* Data supplied
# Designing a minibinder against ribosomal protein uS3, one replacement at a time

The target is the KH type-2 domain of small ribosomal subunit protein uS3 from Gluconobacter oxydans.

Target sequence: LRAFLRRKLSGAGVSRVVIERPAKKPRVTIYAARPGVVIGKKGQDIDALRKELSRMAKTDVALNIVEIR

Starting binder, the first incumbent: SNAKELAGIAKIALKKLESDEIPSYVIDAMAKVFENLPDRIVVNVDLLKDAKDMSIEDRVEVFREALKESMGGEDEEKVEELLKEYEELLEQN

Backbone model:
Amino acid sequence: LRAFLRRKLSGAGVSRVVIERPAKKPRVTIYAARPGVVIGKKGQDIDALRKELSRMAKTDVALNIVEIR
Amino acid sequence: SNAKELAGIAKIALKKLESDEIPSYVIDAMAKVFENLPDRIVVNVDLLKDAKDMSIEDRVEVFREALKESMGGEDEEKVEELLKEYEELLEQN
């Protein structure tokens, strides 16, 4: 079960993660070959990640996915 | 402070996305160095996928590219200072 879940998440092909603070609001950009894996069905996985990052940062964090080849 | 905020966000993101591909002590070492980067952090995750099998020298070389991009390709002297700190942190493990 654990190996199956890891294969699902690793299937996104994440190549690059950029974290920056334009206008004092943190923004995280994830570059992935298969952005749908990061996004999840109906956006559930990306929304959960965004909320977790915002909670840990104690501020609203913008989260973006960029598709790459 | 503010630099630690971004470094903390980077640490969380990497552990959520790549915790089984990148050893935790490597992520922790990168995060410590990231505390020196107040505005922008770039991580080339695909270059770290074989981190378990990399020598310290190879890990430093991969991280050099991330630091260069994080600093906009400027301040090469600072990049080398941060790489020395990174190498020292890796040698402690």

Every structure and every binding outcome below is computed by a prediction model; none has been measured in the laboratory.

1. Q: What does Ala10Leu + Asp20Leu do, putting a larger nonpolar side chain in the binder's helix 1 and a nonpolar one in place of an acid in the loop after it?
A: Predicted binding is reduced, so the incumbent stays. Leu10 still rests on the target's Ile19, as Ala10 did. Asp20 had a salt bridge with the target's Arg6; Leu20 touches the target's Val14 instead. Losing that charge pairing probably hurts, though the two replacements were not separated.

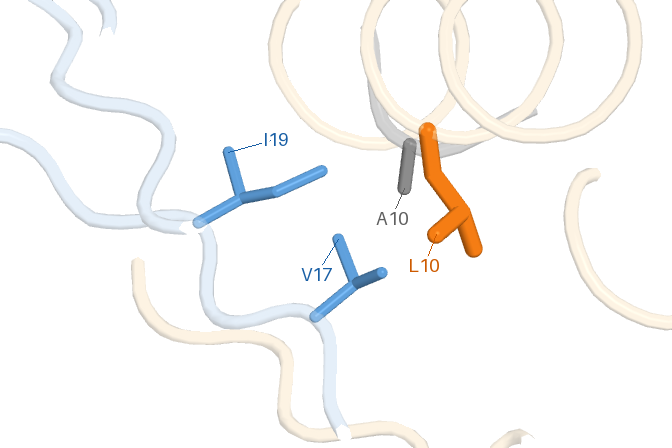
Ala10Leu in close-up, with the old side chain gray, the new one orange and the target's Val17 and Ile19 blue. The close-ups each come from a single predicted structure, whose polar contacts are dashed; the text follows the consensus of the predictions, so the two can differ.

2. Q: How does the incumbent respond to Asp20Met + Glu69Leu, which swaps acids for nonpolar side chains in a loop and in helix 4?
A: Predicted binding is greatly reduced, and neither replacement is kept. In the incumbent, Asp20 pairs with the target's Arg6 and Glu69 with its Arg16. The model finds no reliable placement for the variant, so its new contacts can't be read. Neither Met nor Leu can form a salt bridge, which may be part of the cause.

* The task
Since the pictures don't belong in the copy, copy only the rest of the entries above exactly.

* Task output
# Designing a minibinder against ribosomal protein uS3, one replacement at a time

The target is the KH type-2 domain of small ribosomal subunit protein uS3 from Gluconobacter oxydans.

Target sequence: LRAFLRRKLSGAGVSRVVIERPAKKPRVTIYAARPGVVIGKKGQDIDALRKELSRMAKTDVALNIVEIR

Starting binder, the first incumbent: SNAKELAGIAKIALKKLESDEIPSYVIDAMAKVFENLPDRIVVNVDLLKDAKDMSIEDRVEVFREALKESMGGEDEEKVEELLKEYEELLEQN

Backbone model:
Amino acid sequence: LRAFLRRKLSGAGVSRVVIERPAKKPRVTIYAARPGVVIGKKGQDIDALRKELSRMAKTDVALNIVEIR
Amino acid sequence: SNAKELAGIAKIALKKLESDEIPSYVIDAMAKVFENLPDRIVVNVDLLKDAKDMSIEDRVEVFREALKESMGGEDEEKVEELLKEYEELLEQN
């Protein structure tokens, strides 16, 4: 079960993660070959990640996915 | 402070996305160095996928590219200072 879940998440092909603070609001950009894996069905996985990052940062964090080849 | 905020966000993101591909002590070492980067952090995750099998020298070389991009390709002297700190942190493990 654990190996199956890891294969699902690793299937996104994440190549690059950029974290920056334009206008004092943190923004995280994830570059992935298969952005749908990061996004999840109906956006559930990306929304959960965004909320977790915002909670840990104690501020609203913008989260973006960029598709790459 | 503010630099630690971004470094903390980077640490969380990497552990959520790549915790089984990148050893935790490597992520922790990168995060410590990231505390020196107040505005922008770039991580080339695909270059770290074989981190378990990399020598310290190879890990430093991969991280050099991330630091260069994080600093906009400027301040090469600072990049080398941060790489020395990174190498020292890796040698402690």

Every structure and every binding outcome below is computed by a prediction model; none has been measured in the laboratory.

1. Q: What does Ala10Leu + Asp20Leu do, putting a larger nonpolar side chain in the binder's helix 1 and a nonpolar one in place of an acid in the loop after it?
A: Predicted binding is reduced, so the incumbent stays. Leu10 still rests on the target's Ile19, as Ala10 did. Asp20 had a salt bridge with the target's Arg6; Leu20 touches the target's Val14 instead. Losing that charge pairing probably hurts, though the two replacements were not separated.

Ala10Leu in close-up, with the old side chain gray, the new one orange and the target's Val17 and Ile19 blue. The close-ups each come from a single predicted structure, whose polar contacts are dashed; the text follows the consensus of the predictions, so the two can differ.

2. Q: How does the incumbent respond to Asp20Met + Glu69Leu, which swaps acids for nonpolar side chains in a loop and in helix 4?
A: Predicted binding is greatly reduced, and neither replacement is kept. In the incumbent, Asp20 pairs with the target's Arg6 and Glu69 with its Arg16. The model finds no reliable placement for the variant, so its new contacts can't be read. Neither Met nor Leu can form a salt bridge, which may be part of the cause.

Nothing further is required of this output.